We're waiting for the liftboat we are working with to get situated at a platform just southwest of the sea buoy, and then they may or may not call us for some of the equipment they put on our deck before they left.

We've passed the time catching-up on paperwork and a bit of deferred maintenance, cooking meals appropriate to the weather outside (yesterday was my turn: pot roast), counting down the days 'til next we go home.

Which, for the officers anyhow, is sooner than some would like. That voluntary 14/14 schedule I mentioned last post? Well, it's mandatory now. Suits me and the family fine, I can tell you. Even if I did have to come back to work two weeks early.

The boat now essentially has two crews, and I'm happy with the one I'm working with.

Back at the office, seven of our shoreside staff were let go this past month as a cost-cutting measure. The supply list is being trimmed. I'm fighting a rearguard action to keep water on the requisition and not have it transferred to our ever-shrinking grocery budget. It's a safety issue, to my mind.

It's awfully quiet over here, at least compared to Port Fourchon, where the radio chatter never stops and there may be anywhere from 20 to 40 boats in motion at a given time. What radio traffic we do hear is remarkably polite and friendly. Even the shrimpers in the bay routinely come up on Ch. 13 without any prompting. 

There are live oak trees literally a stone's throw from the back deck, and a curtain of tall pines behind those. 

An osprey is building a nest in one (is it that time already? Maybe that was a snake it had clutched in its talons ....).

Coots and cormorants bob around the boat. Someone caught a sand trout -- they call them "white trout" over here -- off the back deck the other night. And this morning there were snow flurries.

It's good to come to work at the beginning of a job, for a change. We had opportunities to meet the crews of the other boats and the customer representatives we'll be working for. We reviewed JSAs and traded phone numbers and email addresses and got a jump on some of the confusion that ineveitably happens once a job is underway.

The field we'll be working in is an active hydrogen sulfide field, which necessitated trips to the occupational health clinic on our way to work. 

It also necessitated the delivery of a dozen self-contained breathing apparatuses, two big supplied-air cascade units and a whole bunch of H2S sensors and alarms.

The other captain on my hitch worked over here for 13 years on a production boat, so knows the field and waters well; he even spent a few years working with the company man on this job, which makes everyone happy. 

This job, which is slated to last up to three months, is for one of the majors -- I guess it's actually the major oil major -- and I think our sales guys have high hopes it will lead to additional contracts.

We'll do a bang-up job, because we always do.
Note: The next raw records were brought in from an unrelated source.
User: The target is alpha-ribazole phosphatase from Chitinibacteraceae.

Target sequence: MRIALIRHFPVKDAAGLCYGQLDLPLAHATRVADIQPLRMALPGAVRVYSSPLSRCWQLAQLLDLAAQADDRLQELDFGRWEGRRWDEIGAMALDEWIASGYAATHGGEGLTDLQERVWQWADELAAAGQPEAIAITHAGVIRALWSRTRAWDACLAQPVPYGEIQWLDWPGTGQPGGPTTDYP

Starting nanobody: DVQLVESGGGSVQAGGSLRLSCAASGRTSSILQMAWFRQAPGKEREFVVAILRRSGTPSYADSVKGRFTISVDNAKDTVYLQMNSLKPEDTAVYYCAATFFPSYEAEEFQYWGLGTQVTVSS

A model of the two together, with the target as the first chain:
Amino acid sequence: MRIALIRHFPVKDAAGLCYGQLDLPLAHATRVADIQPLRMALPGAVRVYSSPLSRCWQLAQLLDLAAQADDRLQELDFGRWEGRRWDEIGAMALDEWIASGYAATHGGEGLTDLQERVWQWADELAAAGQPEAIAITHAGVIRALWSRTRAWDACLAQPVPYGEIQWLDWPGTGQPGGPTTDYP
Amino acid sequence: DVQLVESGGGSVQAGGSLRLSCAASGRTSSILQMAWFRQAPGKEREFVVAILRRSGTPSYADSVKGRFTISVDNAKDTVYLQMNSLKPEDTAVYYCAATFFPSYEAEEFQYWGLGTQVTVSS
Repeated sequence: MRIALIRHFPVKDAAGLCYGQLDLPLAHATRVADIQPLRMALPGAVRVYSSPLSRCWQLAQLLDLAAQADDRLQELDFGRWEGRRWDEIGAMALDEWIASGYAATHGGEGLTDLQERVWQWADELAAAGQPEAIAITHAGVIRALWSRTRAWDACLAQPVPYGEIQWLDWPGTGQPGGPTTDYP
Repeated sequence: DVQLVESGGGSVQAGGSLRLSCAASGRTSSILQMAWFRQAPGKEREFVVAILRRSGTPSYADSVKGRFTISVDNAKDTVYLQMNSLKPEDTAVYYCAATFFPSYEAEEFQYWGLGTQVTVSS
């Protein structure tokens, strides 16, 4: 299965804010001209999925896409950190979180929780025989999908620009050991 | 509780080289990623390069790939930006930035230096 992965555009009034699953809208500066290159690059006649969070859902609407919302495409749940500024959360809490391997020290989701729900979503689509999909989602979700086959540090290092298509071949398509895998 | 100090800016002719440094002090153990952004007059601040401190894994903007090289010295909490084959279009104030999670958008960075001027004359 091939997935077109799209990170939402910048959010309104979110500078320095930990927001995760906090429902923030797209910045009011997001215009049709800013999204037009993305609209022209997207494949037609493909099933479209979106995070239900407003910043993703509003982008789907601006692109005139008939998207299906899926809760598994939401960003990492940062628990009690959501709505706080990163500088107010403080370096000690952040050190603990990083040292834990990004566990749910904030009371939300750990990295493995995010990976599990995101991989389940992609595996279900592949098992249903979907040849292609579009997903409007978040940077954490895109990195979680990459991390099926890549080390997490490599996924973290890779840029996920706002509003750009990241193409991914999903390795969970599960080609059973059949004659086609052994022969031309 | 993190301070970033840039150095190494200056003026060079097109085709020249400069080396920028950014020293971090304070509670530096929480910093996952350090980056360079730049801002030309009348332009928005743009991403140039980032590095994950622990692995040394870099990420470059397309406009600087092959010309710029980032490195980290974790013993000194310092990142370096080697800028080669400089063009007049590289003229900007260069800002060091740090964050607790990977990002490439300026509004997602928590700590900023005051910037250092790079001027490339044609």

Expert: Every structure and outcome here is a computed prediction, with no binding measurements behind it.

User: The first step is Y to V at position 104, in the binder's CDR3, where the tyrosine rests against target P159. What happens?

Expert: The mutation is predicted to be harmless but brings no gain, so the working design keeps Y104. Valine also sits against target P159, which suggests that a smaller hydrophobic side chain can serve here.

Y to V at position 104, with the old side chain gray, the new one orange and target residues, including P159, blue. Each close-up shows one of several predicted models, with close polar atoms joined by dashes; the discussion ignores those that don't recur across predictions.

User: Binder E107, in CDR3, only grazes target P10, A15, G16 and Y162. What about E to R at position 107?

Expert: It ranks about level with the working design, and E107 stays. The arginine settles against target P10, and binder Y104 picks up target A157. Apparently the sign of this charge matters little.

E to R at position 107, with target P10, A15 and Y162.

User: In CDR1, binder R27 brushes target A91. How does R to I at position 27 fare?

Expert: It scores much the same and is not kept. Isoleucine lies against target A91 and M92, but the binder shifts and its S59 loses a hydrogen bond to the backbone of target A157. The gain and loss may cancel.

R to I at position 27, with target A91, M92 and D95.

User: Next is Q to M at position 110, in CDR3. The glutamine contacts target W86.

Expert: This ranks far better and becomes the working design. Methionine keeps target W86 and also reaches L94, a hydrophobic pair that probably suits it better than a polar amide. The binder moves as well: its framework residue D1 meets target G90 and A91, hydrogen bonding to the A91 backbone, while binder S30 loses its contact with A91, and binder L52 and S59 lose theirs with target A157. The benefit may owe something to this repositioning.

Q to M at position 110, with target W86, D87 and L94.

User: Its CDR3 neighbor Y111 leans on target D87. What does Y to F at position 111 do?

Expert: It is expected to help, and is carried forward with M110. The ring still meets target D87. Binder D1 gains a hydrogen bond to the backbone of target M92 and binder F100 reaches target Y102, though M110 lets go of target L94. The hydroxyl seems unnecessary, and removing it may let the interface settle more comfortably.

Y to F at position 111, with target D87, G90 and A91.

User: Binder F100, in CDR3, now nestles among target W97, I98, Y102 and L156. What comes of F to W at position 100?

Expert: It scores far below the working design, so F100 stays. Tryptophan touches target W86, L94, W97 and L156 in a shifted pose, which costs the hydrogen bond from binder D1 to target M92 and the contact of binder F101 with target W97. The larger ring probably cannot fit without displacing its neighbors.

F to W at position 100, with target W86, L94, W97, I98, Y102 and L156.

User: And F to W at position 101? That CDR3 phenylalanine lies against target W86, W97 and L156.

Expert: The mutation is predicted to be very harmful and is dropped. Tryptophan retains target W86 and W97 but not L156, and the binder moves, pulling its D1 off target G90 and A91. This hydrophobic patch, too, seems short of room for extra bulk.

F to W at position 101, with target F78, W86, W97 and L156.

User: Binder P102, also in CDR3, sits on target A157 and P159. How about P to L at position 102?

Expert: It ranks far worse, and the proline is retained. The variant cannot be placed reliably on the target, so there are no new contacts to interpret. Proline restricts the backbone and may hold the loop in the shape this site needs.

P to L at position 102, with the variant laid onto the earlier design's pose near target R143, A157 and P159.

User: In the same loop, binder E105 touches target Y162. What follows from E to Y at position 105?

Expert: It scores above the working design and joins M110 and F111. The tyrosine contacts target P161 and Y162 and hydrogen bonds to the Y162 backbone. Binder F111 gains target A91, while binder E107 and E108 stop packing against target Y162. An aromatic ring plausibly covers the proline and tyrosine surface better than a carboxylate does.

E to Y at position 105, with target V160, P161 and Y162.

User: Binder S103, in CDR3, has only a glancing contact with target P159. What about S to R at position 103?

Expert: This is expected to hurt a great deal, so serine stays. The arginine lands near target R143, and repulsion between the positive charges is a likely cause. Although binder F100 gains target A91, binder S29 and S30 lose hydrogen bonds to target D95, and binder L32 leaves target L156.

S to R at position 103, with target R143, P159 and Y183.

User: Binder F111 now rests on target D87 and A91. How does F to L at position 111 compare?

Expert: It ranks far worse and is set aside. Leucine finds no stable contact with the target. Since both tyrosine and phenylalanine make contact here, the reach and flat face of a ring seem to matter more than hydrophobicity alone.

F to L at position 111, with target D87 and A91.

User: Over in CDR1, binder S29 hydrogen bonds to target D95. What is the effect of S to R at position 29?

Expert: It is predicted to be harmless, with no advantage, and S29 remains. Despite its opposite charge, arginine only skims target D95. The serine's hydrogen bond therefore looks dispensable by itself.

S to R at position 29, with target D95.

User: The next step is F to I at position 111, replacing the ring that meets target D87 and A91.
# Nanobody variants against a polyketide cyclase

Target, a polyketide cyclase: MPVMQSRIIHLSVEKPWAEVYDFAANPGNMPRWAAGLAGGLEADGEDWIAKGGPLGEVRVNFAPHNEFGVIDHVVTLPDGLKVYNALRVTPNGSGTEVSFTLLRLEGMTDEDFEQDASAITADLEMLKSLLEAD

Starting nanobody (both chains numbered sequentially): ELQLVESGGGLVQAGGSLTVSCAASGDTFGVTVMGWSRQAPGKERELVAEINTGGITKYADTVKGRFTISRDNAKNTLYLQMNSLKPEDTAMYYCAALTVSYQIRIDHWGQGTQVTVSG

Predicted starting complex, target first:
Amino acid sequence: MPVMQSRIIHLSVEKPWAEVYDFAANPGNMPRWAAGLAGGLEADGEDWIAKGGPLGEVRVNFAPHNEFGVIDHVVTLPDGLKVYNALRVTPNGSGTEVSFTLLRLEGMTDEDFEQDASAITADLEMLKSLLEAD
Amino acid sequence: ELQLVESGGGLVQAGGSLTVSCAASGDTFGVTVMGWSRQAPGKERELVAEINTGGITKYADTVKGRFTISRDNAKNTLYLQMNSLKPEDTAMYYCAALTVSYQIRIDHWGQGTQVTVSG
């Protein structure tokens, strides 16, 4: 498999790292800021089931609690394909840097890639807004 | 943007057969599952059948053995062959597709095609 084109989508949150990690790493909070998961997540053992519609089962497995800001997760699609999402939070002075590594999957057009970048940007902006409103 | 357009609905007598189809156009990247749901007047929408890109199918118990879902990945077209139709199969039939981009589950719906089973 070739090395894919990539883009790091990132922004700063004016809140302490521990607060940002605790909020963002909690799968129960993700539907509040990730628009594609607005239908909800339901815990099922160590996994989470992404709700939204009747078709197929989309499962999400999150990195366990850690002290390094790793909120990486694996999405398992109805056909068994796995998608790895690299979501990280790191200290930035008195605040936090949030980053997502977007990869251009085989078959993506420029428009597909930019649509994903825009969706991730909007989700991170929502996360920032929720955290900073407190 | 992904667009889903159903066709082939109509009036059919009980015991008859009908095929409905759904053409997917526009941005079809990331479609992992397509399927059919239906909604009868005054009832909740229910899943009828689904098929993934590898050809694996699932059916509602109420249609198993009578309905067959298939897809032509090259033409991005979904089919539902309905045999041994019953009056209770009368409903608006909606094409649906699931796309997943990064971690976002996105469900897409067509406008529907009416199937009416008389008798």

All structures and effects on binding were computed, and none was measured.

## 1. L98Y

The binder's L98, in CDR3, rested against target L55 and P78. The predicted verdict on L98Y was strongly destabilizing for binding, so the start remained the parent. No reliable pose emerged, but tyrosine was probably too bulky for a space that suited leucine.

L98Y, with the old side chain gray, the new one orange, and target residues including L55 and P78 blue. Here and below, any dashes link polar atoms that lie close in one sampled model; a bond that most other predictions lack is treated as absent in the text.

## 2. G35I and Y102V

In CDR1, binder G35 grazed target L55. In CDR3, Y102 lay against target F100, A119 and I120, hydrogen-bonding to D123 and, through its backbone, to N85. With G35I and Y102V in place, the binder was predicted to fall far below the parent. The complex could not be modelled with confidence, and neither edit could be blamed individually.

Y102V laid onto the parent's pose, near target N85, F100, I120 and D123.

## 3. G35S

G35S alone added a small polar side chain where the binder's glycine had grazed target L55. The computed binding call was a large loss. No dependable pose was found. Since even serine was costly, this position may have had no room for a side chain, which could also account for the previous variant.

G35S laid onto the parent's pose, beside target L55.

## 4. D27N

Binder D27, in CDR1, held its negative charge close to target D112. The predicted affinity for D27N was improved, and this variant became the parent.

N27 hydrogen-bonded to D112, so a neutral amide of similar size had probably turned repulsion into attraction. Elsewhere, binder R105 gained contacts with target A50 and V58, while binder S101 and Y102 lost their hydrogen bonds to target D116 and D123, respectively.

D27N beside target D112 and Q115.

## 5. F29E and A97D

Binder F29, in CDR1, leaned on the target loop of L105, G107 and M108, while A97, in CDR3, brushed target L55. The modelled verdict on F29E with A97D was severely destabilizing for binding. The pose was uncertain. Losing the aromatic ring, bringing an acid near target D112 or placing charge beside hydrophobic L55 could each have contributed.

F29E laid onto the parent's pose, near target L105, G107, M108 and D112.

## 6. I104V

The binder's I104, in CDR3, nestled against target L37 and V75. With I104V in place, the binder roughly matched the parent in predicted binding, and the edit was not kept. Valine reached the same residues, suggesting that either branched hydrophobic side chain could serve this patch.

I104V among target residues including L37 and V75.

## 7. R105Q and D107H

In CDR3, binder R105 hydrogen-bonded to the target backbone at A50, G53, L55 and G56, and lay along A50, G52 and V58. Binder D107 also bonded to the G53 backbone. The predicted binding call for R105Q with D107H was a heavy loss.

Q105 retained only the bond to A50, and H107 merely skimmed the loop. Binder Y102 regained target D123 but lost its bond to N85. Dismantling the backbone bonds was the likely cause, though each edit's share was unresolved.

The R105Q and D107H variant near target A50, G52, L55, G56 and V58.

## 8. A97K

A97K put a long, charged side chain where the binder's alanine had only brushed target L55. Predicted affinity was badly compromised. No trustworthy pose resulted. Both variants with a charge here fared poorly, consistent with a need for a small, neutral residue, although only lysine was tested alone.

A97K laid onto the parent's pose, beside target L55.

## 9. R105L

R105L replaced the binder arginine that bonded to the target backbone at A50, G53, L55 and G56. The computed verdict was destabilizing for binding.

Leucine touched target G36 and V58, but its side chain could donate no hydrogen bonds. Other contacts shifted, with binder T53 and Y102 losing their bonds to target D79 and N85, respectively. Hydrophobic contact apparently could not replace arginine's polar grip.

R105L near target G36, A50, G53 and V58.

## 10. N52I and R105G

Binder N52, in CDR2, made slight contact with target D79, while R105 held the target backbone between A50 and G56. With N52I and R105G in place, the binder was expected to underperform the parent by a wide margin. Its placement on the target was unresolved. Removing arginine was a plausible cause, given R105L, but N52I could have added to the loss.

And because this is an easy one, and the sort of fun, standard OSV stuff we all signed-up for.

But until they call us to the location, you can find me ...


Sittin' in the mornin' sun
I'll be sittin' when the evenin' comes
Watchin' the ships roll in
Then I watch 'em roll away again, yeah
I'm sittin' on the dock of the bay
Watchin' the tide roll away, ooo
I'm just sittin' on the dock of the bay
Wastin' time ....

1 comment:

  1. Glad you are back at work and OK with the crew and days.